其次,受驗性。愛因斯坦在談到科學創造的自由時說過,這種自由要受到兩個原則的限制。一個是理論與經驗的一致性。〔1〕10-11卡爾納普(Carnap,R.)斷言,科學就是使經驗事實邏輯系統化的語言系統或命題系統,只有能表述經驗事實的命題,才是有意義的命題。賴欣巴哈(Reichenbach,H.)對此作了修改,認為只有可能權衡其概率的命題,才是有意義的命題。
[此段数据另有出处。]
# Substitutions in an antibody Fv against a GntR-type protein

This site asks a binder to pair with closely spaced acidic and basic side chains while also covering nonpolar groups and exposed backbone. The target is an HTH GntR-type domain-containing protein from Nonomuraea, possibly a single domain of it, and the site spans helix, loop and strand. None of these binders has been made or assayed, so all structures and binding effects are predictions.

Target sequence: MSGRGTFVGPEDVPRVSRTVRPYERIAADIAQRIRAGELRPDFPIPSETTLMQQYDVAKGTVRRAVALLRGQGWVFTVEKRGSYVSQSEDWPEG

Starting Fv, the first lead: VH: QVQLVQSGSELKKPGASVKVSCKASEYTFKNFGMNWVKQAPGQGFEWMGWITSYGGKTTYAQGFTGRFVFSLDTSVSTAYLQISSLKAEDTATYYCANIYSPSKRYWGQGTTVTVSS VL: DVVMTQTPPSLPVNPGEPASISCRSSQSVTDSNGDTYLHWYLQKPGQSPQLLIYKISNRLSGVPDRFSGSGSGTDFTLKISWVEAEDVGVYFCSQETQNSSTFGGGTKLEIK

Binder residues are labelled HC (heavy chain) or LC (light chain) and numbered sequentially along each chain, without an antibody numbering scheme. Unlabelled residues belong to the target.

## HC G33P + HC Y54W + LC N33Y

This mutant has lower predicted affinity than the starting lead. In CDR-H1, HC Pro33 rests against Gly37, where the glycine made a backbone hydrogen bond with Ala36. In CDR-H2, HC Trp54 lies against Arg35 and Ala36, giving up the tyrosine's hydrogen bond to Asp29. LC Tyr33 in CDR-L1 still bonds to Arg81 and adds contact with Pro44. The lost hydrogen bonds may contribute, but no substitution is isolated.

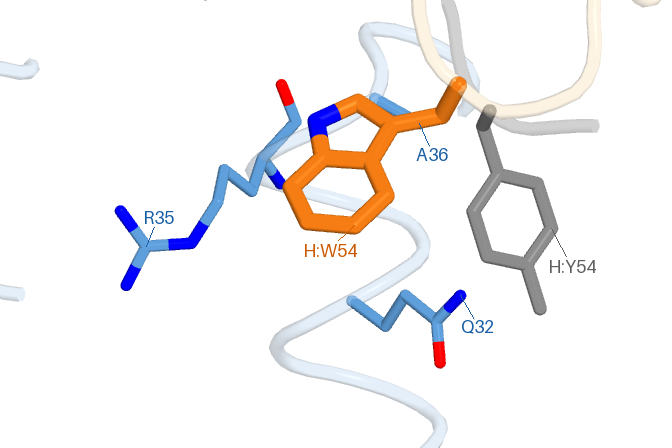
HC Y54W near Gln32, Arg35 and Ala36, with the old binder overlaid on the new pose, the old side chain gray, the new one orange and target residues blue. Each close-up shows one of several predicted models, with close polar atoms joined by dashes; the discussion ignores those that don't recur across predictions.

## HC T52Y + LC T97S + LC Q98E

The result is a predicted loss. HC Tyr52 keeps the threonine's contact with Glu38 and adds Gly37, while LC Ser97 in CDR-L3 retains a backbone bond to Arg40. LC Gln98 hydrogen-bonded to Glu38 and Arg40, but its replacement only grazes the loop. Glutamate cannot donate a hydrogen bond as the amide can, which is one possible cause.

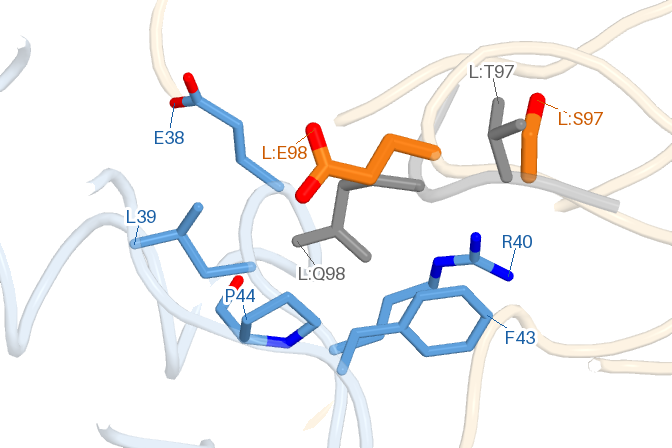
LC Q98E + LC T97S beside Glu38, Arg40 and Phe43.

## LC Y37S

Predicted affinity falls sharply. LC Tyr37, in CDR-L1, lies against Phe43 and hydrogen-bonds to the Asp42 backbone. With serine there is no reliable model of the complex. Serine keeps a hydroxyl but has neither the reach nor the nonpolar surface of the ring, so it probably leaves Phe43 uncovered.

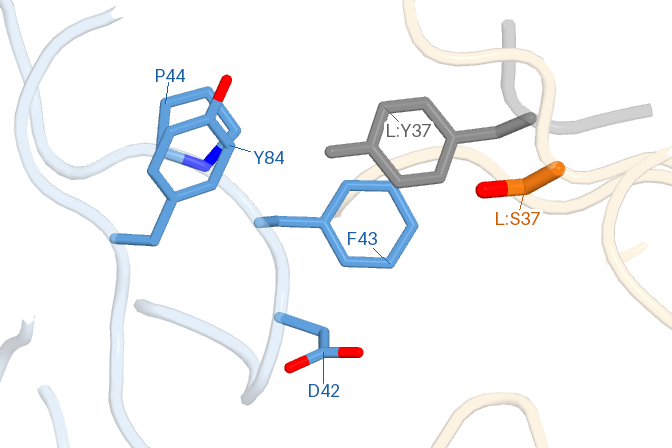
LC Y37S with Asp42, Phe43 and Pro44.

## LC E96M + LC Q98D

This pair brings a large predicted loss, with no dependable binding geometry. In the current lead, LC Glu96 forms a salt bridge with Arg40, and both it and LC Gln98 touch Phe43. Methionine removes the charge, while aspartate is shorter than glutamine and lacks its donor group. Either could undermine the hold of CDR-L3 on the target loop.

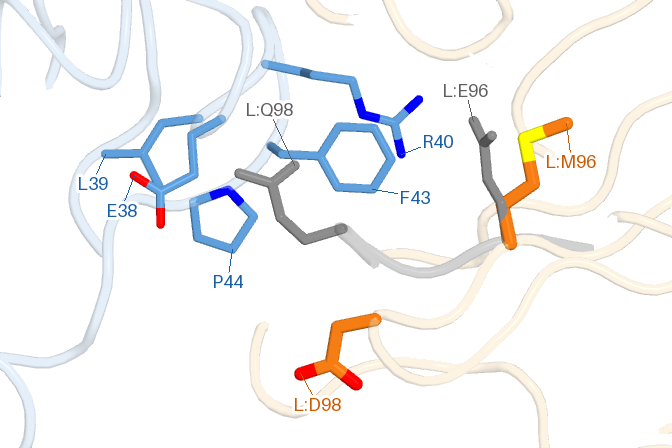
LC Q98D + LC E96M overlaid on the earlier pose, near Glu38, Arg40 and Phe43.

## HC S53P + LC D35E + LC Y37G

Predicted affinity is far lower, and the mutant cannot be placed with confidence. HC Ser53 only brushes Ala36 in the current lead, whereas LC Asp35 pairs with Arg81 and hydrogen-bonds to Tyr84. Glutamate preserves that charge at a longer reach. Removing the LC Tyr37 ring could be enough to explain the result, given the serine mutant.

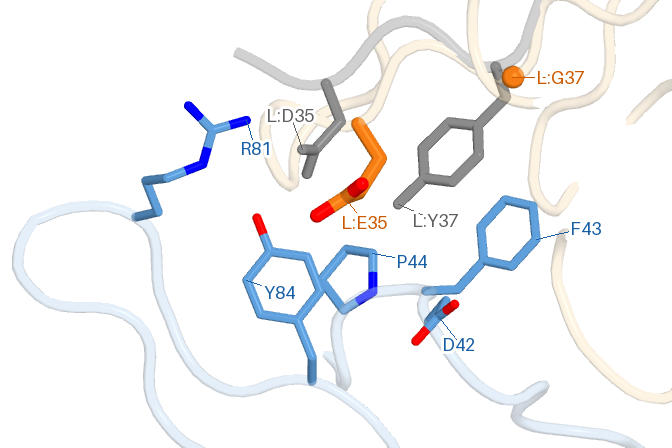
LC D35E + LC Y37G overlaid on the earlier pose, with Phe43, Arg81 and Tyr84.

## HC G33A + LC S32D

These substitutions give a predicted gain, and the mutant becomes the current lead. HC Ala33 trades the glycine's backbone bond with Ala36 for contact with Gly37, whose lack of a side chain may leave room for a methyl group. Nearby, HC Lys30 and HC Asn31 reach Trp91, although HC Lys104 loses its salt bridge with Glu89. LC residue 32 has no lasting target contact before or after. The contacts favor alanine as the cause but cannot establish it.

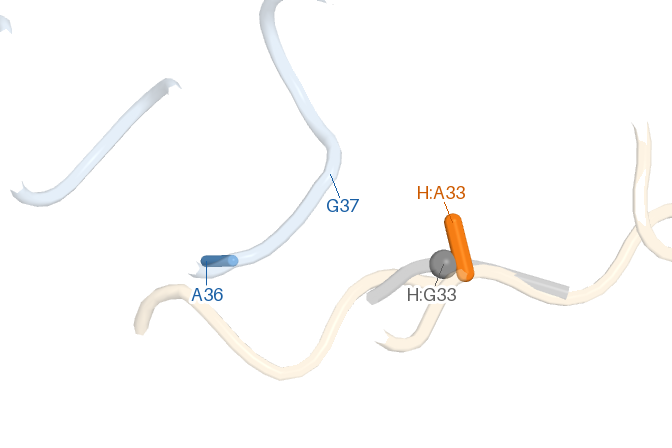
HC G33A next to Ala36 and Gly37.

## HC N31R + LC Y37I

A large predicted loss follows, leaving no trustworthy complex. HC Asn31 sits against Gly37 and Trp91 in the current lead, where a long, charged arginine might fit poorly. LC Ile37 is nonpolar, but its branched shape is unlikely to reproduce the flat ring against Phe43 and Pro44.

波普爾(Popper,K.)反駁說,任何科學命題都必然是普遍命題,而普遍命題是不能被經驗證實的,因為單憑經驗不能保證發生意外。雖然理論不能被經驗證實,但能夠被證偽。主張把可證偽性作為科學命題與非科學命題的分界。亨普爾(Hempel,C.G.)則持一種調和態度,他認為,用有限經驗不能斷然證實一個帶有普遍規律的假說,但一組相關事實卻可能與這個假說相一致;同樣,對一個帶有某些特徵的未知事物存在的假說,用有限經驗也不能斷然證明其錯誤。所以,理論不可能絕對地被證實或者被證偽,只能得到相對驗證。總之,理論與經驗的交集有不可迴避性。雖然與經驗有交集的命題並不一定成立,但無交集的理論至少暫時不能成立。上述觀點稱為「外部的證實」。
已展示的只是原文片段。